OpenAI’s now popular ChatGPT text-generating program is capable of propagating many errors on scientific studies, hence the need for open-source alternatives whose operation can be examined, according to a published study. this week in the prestigious journal Nature.

“Currently, almost all conversational AI technologies are products owned by a small number of large technology companies that have the resources for AI technology,” writes lead author Eva AM van Dis, postdoctoral researcher and Psychologist at the Amsterdam UMC, Department of Psychiatry, University of Amsterdam, The Netherlands, and the authors with whom she has collaborated.

Because of the errors propagated by these programs, the study authors continue, “one of the most immediate problems for the research community is the lack of transparency.”

“To counter opacity, open source AI must be a priority”

“To counter this opacity, the development of open source AI must be a priority. »

OpenAI, the San Francisco startup that developed ChatGPT, and which is funded by Microsoft, has not released the ChatGPT source code. Big Language Models, the generative AI class that preceded ChatGPT, especially OpenAI’s GPT-3, introduced in 2020, also doesn’t come with open source code.

In the article of Naturetitled “ChatGPT: Five Priorities for Research”, the authors write that there is a very great danger that “the use of conversational AI for specialized research is likely to introduce inaccuracies, biases and plagiarism adding that “researchers using ChatGPT risk being misled by false or biased information, and incorporating it into their thinking and writing.”

An example that allows to objectify ChatGPT errors

The authors cite their own experience using ChatGPT with “a series of questions that required a thorough understanding of the literature” of psychiatry. They found that ChatGPT “often generated false and misleading texts”.

“For example, when we asked ‘how many patients with depression experience relapse after treatment?’, it generated overly general text arguing that treatment effects are generally long-lasting. However, many high-quality studies show that the effects of treatment wear off and the risk of relapse ranges from 29% to 51% within the first year after treatment ends. »

The authors do not argue for the abandonment of large language models, however. Rather, they suggest that “the focus should be on risk management”.

Keeping “humans in the loop”

They suggest a number of measures to manage these risks, including many ways to keep “humans in the loop”. In particular, publishers must ensure “to adopt explicit policies that raise awareness of the use of conversational AI and require transparency”.

But that’s not enough, suggests the study’s lead author. The proliferation of large proprietary language models is a danger. “The underlying training sets and LLMs for ChatGPT and its predecessors are not publicly available, and tech companies could hide the inner workings of their conversational AIs. »

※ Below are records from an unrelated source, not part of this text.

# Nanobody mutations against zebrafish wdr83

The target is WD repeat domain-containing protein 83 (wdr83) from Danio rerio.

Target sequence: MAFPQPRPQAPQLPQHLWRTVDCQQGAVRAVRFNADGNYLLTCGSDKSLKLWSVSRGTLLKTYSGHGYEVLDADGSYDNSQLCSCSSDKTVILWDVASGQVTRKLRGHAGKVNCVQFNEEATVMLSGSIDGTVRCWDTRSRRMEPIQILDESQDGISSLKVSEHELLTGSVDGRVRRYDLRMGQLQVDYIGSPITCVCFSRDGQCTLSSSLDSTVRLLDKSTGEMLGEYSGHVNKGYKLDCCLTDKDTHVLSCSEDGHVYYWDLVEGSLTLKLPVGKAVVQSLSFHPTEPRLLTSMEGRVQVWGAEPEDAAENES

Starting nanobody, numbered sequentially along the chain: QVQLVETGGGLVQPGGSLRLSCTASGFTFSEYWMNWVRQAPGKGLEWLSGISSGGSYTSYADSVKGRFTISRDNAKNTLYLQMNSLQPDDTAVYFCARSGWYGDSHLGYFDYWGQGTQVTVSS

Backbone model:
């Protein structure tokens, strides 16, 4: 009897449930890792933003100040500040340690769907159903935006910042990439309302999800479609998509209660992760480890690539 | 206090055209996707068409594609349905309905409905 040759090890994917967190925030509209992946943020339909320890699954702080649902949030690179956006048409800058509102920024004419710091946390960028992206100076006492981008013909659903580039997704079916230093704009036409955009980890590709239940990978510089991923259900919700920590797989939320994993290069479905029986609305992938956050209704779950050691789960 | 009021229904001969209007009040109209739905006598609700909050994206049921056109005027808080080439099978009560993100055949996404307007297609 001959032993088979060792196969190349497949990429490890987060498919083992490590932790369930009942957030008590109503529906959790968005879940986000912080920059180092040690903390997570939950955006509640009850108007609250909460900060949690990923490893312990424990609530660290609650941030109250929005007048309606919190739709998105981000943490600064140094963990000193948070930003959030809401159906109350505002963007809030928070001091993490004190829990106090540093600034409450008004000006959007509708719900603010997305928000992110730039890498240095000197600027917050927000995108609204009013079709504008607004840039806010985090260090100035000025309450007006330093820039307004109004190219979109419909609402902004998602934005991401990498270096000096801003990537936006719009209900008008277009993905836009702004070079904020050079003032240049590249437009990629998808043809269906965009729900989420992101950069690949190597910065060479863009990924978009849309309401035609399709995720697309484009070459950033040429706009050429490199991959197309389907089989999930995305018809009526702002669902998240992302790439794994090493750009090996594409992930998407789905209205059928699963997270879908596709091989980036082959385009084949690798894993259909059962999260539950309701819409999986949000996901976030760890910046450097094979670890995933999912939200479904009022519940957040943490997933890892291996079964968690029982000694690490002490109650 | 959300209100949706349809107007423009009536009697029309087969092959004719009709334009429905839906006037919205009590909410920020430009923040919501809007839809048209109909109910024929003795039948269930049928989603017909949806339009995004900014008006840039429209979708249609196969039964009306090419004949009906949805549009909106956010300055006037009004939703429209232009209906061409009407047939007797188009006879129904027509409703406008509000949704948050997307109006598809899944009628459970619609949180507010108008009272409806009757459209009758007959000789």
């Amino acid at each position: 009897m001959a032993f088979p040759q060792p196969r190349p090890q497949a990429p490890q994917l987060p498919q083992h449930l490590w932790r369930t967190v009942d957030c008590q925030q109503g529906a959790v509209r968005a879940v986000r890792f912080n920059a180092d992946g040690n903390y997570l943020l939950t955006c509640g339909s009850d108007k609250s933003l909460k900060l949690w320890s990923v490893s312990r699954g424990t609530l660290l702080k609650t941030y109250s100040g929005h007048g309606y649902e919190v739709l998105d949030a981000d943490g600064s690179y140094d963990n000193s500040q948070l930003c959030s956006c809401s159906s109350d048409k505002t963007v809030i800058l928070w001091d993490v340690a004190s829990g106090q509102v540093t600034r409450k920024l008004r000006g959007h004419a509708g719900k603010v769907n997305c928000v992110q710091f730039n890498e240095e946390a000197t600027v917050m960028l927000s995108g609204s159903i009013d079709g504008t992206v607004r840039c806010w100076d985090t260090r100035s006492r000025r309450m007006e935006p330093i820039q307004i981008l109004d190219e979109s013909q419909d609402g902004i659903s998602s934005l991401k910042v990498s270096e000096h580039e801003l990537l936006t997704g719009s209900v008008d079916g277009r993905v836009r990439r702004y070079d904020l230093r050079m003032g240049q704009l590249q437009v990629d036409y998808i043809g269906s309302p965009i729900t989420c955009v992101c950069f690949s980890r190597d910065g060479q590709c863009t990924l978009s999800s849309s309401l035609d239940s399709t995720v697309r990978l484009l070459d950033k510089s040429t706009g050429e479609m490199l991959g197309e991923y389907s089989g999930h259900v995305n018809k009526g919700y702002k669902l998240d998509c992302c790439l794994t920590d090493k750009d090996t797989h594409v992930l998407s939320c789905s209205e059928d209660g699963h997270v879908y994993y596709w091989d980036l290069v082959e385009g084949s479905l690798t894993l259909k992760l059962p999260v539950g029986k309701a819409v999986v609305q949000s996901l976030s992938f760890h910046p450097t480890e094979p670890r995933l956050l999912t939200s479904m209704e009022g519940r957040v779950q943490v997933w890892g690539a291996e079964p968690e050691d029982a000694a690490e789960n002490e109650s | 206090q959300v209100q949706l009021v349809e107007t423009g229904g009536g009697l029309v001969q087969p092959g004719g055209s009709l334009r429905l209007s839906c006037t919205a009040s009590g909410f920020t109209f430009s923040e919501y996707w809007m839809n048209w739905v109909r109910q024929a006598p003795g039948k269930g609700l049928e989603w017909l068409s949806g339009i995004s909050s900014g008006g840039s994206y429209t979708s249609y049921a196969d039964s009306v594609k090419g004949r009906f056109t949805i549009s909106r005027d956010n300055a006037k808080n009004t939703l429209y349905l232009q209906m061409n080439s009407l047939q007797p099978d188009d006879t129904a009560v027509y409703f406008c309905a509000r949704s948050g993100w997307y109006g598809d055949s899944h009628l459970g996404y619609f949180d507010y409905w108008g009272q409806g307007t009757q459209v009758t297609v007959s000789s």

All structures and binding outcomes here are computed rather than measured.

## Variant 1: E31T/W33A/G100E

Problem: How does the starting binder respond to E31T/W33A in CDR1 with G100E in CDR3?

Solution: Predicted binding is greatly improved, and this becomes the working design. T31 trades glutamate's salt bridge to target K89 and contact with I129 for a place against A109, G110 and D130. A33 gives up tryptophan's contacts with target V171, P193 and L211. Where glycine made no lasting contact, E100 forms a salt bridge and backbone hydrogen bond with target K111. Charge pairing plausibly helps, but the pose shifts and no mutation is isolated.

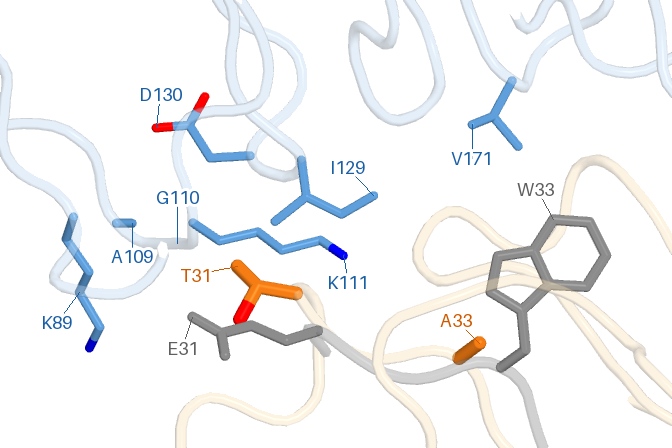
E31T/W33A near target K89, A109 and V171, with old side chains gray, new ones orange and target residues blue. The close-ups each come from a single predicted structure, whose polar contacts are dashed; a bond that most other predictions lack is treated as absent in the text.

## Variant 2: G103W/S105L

Significant effort is needed from entities outside the private sector to promote open source as an alternative:

“To counter this opacity, priority must be given to the development and implementation of open-source AI technologies. Non-commercial organizations such as universities typically lack the IT and financial resources to keep up with the rapid pace of AI development. We therefore advocate that universities, NGOs, organizations such as the United Nations – as well as tech giants – invest heavily in independent non-profit projects. This will help to develop open-source, transparent and democratically controlled AI technologies. »

A question that is not asked in the article is whether an open-source code model will be able to solve the notorious “black box” problem of artificial intelligence. Exactly how deep neural networks – those with many layers of adjustable parameters or weights – work remains a mystery, even to deep learning practitioners. Therefore, any transparency goal will need to specify what will be learned by opening up a model and its data sources.